Вашек замотал головой.
— Исключено. Мне не везет с женщинами, и сегодня я убедился в этом очередной раз. Помнишь в прошлом году? С Кветой? Там было то же самое. Я обучал ее альпинизму, а потом прямо у нее перед носом свалился с какого-то валуна и вывихнул ногу.
Экий, прости Господи, недотепа.
— И ты ей с тех пор ни разу не позвонил? — спросил я. — Да она же наверняка решила, что ты ее бросил!
— Держи карман шире! Она тут же закадрилась с Иоськой Кралем, и он усовершенствовал ее альпинистские познания на какой-то турбазе, — с неожиданной иронией отозвался Вашек. Я посчитал его слова плохим предзнаменованием и потому поспешил цинично добавить:
— Значит, тебе надо было отомстить ей в постели!
Сарказм моего приятеля немедленно сменился приливом отчаяния:
— Подумать только — полгода корчить из себя заядлого альпиниста, а потом…
— Старичок, но это же элементарно! Никогда не стоит хвастаться! Чем больше хвастаешься, тем больнее падать.
— А что мне остается? — растерянно вопросил Вашек. — Трепаться про книжки я не умею, не то что вы, писатели…
Ну вот, опять та же сказка про белого бычка: мифическое сборище эротоманов, так называемых «писателей».
— Меньше слов, больше дела, — нравоучительно заметил я. — Как только ты оклемаешься, мы отправимся на поиски Серебряной.
Но Вашек был непреклонен:
— Я не пойду!
И тут, словно ему в ответ, раздвинулись шторки у двери и в комнату просунулась черноволосая головка барышни Серебряной.
— Можно?
— Милости просим! — пригласил я. Вашек закрыл глаза. Девушка, очевидно, подумала, что он спит, потому что прошептала:
— Как он?
— Хорошо, — сказал я и повернулся к приятелю: — Вашек! Барышня Серебряная пришла!
Вашек, несмотря на всю свою бледность и мнимый обморок, густо покраснел. Он открыл глаза и сел.
— Лежите! — сказала барышня Серебряная и коснулась рукой его плеча.
— Я должен поблагодарить вас, — пробурчал он. — Вы спасли мне жизнь…

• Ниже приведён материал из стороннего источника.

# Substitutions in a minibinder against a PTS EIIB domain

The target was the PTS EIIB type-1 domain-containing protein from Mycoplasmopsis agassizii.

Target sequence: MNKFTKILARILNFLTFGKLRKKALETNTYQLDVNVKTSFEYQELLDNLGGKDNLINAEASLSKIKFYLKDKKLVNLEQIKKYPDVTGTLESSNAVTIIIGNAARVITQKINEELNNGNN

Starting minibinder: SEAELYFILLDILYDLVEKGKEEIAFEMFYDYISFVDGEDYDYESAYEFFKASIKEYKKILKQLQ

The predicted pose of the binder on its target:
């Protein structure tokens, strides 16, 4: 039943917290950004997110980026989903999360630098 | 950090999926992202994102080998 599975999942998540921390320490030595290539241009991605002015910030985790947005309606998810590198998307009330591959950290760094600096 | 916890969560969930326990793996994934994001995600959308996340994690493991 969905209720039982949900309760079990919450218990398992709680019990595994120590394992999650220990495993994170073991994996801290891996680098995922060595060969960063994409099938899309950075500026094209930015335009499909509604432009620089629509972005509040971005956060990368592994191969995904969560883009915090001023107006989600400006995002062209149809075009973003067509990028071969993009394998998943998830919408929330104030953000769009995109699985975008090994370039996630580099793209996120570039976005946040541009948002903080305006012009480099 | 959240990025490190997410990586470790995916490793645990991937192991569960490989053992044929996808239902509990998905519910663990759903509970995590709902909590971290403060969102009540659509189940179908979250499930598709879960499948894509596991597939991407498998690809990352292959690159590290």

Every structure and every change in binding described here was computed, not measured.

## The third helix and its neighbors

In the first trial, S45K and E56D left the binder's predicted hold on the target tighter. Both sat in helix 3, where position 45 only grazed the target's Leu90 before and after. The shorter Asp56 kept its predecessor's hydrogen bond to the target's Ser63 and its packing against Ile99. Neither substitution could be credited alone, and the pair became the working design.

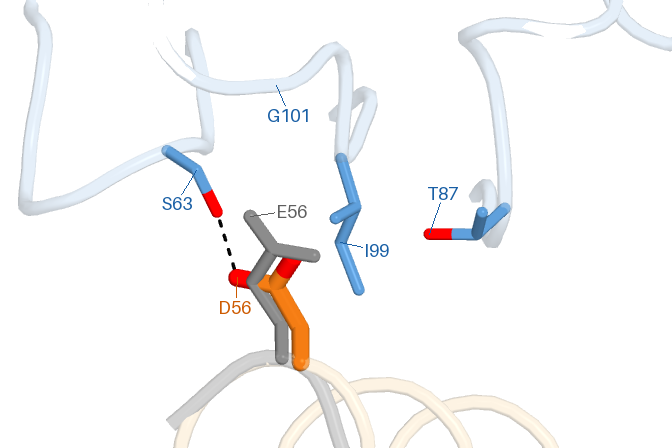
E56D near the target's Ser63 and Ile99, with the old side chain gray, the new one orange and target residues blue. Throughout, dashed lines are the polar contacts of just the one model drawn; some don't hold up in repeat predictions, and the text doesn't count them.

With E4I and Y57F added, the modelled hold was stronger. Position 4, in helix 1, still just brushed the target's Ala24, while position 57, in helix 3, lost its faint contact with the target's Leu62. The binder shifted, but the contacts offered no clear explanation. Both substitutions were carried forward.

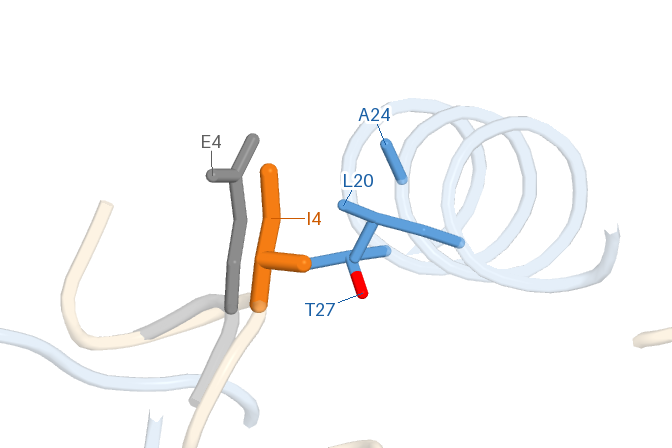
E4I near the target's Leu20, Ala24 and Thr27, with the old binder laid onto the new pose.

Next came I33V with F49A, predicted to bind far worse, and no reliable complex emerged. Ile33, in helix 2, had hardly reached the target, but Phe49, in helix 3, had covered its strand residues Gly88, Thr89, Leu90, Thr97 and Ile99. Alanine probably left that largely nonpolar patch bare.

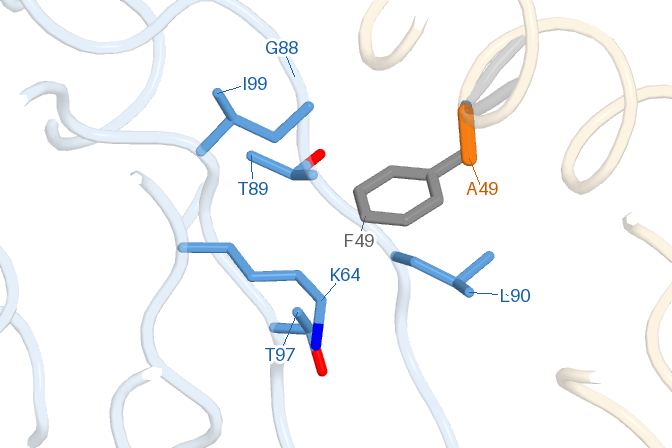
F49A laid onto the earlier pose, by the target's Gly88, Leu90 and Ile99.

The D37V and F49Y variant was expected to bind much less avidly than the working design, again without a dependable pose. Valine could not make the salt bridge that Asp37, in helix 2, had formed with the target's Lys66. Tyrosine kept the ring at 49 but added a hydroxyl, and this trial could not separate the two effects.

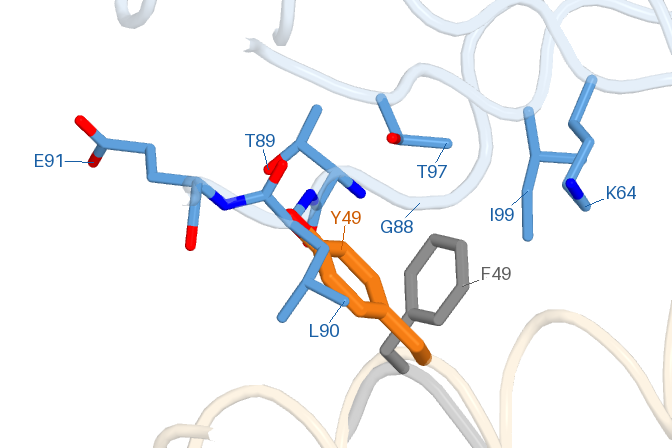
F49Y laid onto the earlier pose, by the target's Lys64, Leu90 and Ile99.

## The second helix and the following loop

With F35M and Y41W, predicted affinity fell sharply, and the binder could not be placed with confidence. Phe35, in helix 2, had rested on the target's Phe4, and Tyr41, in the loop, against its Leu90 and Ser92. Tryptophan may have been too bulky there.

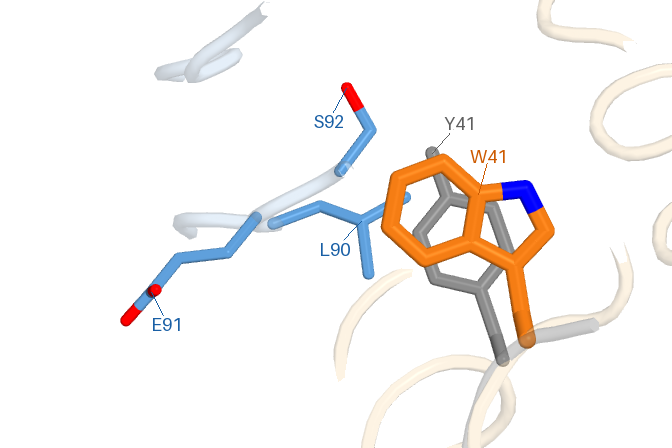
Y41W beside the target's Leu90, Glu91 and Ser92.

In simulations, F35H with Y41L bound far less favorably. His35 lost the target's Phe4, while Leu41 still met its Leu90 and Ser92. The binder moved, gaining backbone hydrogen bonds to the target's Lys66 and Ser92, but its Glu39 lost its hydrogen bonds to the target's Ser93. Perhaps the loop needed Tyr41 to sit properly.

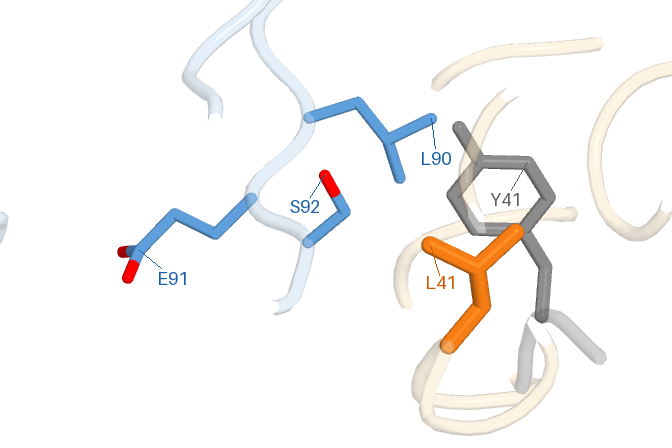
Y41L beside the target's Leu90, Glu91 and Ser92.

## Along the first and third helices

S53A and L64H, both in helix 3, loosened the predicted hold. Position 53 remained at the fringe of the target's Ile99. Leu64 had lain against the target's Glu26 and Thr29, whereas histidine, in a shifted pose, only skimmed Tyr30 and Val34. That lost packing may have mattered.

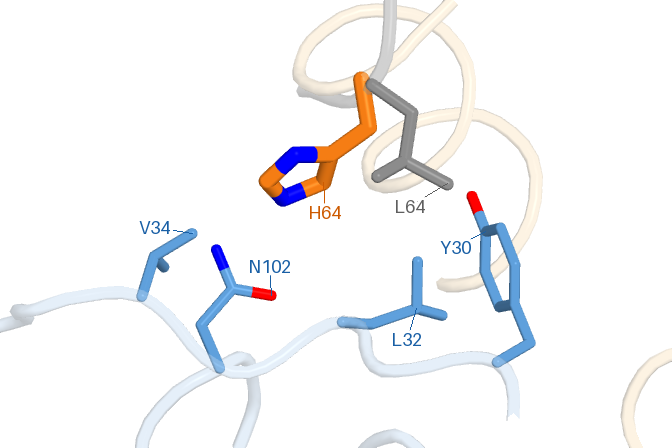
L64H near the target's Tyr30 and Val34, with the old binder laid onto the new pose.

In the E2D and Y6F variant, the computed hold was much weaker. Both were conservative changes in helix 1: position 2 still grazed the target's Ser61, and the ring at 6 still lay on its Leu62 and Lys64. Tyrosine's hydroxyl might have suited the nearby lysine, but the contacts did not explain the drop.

— Ну? Разве? — рассмеялась девушка.
Вашек упорно мямлил свое:
— Да нет, правда, я очень вам…
Она перебила его:
— Вы можете идти?
— Ему надо немного полежать, отдохнуть, — ответил я вместо Вашека.

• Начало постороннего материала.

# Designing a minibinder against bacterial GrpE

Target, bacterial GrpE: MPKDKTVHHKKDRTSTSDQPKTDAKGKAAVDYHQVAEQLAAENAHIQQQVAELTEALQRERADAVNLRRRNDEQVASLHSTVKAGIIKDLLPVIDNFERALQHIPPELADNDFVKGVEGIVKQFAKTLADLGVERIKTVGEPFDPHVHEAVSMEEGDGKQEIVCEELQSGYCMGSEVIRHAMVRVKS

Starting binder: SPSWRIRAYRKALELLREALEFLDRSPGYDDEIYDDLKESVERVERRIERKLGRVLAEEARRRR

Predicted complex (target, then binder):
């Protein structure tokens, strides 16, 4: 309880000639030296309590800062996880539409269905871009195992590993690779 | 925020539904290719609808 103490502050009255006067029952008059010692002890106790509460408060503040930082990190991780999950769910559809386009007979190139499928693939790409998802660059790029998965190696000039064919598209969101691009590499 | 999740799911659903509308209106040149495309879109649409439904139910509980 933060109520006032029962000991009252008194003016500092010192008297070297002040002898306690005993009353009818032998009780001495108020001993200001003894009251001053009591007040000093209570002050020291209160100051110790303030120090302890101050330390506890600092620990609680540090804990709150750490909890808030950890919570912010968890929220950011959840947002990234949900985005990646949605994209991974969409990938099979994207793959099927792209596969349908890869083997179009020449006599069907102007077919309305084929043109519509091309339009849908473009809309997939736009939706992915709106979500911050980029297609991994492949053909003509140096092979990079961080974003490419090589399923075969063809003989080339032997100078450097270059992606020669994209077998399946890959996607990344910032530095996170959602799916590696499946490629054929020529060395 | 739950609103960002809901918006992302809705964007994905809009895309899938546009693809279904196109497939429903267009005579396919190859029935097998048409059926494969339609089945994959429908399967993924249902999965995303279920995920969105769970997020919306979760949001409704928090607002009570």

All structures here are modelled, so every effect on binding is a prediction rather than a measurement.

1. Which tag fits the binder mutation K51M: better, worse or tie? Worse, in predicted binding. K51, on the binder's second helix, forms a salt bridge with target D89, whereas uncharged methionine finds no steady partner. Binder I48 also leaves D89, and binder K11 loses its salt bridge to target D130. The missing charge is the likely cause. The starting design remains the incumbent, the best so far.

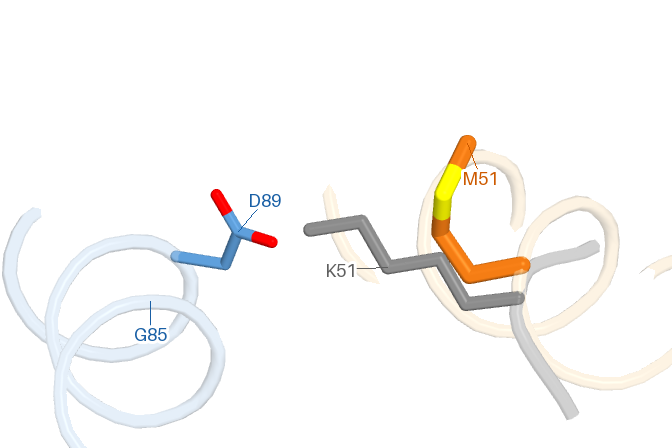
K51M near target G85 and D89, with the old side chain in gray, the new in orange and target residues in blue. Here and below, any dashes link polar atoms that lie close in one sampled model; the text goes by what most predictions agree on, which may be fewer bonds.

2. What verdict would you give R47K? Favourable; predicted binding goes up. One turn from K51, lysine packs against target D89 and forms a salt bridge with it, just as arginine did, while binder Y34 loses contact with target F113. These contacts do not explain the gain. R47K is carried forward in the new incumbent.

— Ну и лежите себе спокойно! Может, вам что-нибудь принести? Воды? Или кофе?
— Спасибо, — с ужасающим смирением сказал Вашек. Девичьи глаза, прежде меня избегавшие, встретились с моим взглядом. Она вошла сюда все в том же бикини, которое уже начало высыхать; здесь купальник казался еще меньше, чем на пляже. Все ее тело, даже и самые нежные его части, выглядело удивительно, прямо-таки обворожительно упругим. Я подумал, что если бы она стояла перед нами совершенно обнаженная, то казалась бы статуей из коричневого мрамора. Упругой и теплой статуей.
— Мы сейчас к вам выйдем, — сообщил я. — Вы лежите все там же?

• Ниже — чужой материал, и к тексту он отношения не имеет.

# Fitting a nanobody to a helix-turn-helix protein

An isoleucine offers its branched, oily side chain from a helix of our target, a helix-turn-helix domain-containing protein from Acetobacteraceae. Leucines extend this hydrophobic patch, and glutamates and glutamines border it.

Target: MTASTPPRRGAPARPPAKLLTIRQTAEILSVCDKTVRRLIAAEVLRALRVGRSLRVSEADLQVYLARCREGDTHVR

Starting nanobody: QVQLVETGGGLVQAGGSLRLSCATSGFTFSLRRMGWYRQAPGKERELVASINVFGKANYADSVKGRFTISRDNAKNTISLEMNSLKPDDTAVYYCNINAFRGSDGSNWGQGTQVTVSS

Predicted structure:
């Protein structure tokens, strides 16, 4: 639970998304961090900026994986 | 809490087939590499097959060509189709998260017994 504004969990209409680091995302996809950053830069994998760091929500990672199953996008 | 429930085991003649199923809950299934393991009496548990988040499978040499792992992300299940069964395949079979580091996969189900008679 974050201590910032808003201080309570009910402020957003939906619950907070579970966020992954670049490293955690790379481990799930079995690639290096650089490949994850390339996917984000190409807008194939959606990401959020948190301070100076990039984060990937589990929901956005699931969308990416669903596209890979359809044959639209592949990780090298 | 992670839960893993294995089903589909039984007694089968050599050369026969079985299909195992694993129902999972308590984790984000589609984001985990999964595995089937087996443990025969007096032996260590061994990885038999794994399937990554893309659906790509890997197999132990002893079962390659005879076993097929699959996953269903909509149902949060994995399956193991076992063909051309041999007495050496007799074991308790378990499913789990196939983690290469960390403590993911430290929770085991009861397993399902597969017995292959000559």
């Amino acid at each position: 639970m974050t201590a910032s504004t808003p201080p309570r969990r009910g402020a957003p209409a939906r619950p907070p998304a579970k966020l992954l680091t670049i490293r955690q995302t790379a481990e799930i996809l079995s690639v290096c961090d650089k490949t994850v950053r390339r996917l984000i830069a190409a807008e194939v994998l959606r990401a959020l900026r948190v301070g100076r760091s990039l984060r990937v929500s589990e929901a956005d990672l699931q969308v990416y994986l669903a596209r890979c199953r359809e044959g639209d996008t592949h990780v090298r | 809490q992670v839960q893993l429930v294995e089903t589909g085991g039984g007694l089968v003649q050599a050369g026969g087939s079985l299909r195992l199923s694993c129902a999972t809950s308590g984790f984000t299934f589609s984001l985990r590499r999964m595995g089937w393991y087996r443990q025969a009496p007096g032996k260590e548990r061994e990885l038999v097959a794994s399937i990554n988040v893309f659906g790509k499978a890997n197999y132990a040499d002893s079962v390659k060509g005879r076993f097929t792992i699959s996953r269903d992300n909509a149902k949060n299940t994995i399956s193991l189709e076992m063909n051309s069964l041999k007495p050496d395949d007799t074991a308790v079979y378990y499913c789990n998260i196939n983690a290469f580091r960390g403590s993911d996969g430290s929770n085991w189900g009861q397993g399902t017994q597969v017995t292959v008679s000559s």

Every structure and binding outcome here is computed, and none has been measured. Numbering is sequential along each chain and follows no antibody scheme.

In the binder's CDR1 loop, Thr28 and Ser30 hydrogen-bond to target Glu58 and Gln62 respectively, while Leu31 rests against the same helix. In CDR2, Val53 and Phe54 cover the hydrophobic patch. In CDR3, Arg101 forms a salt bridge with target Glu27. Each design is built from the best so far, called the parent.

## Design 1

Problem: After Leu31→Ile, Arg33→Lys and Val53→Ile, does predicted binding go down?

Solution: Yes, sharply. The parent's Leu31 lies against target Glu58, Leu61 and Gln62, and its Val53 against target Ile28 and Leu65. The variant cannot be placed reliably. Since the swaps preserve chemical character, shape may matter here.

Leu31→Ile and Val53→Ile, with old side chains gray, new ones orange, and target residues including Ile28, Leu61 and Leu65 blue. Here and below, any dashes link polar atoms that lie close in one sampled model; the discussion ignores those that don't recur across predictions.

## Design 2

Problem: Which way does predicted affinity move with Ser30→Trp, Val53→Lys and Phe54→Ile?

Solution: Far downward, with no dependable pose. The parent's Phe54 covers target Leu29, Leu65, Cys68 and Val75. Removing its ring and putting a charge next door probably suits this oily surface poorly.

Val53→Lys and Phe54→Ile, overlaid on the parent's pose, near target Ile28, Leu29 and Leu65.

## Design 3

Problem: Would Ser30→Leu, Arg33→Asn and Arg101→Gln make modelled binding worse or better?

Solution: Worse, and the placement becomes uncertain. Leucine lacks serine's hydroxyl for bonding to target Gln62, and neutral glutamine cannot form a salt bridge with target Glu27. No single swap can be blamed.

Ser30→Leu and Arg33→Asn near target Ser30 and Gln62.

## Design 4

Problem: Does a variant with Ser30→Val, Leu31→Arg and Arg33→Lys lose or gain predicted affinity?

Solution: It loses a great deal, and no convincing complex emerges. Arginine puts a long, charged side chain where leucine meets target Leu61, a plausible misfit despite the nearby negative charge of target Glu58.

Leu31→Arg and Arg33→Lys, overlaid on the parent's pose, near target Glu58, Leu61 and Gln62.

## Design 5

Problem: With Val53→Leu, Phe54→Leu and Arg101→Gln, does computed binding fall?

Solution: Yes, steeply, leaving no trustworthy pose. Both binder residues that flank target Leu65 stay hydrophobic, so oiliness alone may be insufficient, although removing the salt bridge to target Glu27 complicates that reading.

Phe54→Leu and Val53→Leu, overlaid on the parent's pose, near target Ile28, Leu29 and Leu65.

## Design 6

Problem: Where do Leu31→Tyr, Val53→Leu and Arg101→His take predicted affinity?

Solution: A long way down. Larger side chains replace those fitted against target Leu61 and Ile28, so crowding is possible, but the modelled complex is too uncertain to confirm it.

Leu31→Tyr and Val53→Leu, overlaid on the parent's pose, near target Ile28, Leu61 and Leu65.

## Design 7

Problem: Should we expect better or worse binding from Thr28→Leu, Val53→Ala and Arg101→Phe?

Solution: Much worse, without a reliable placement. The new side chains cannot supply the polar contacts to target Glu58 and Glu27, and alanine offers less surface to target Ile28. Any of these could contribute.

Она выдержала паузу — еле заметную, ту самую, которую мастерски умеют высчитывать все женщины, невзирая на свою нелюбовь к математике, а потом ответила чарующим голоском:
— Ну что ж, приходите.
И по моему телу опять забегали на тонюсеньких нервных ножках эти чертовы муравьи.
Стоило ей выйти, как Вашек, вынудив кушетку громко заскрипеть, стремительно вскочил.
— Ты уже готов идти? — поинтересовался я.
— Да. Домой.
— Идиот, — сказал я.
— Напишу ей письмо.
— Отличная идея.
— Плевать я на все хотел!
— Может, ты еще и напьешься?
— Может. — Он протянул мне руку.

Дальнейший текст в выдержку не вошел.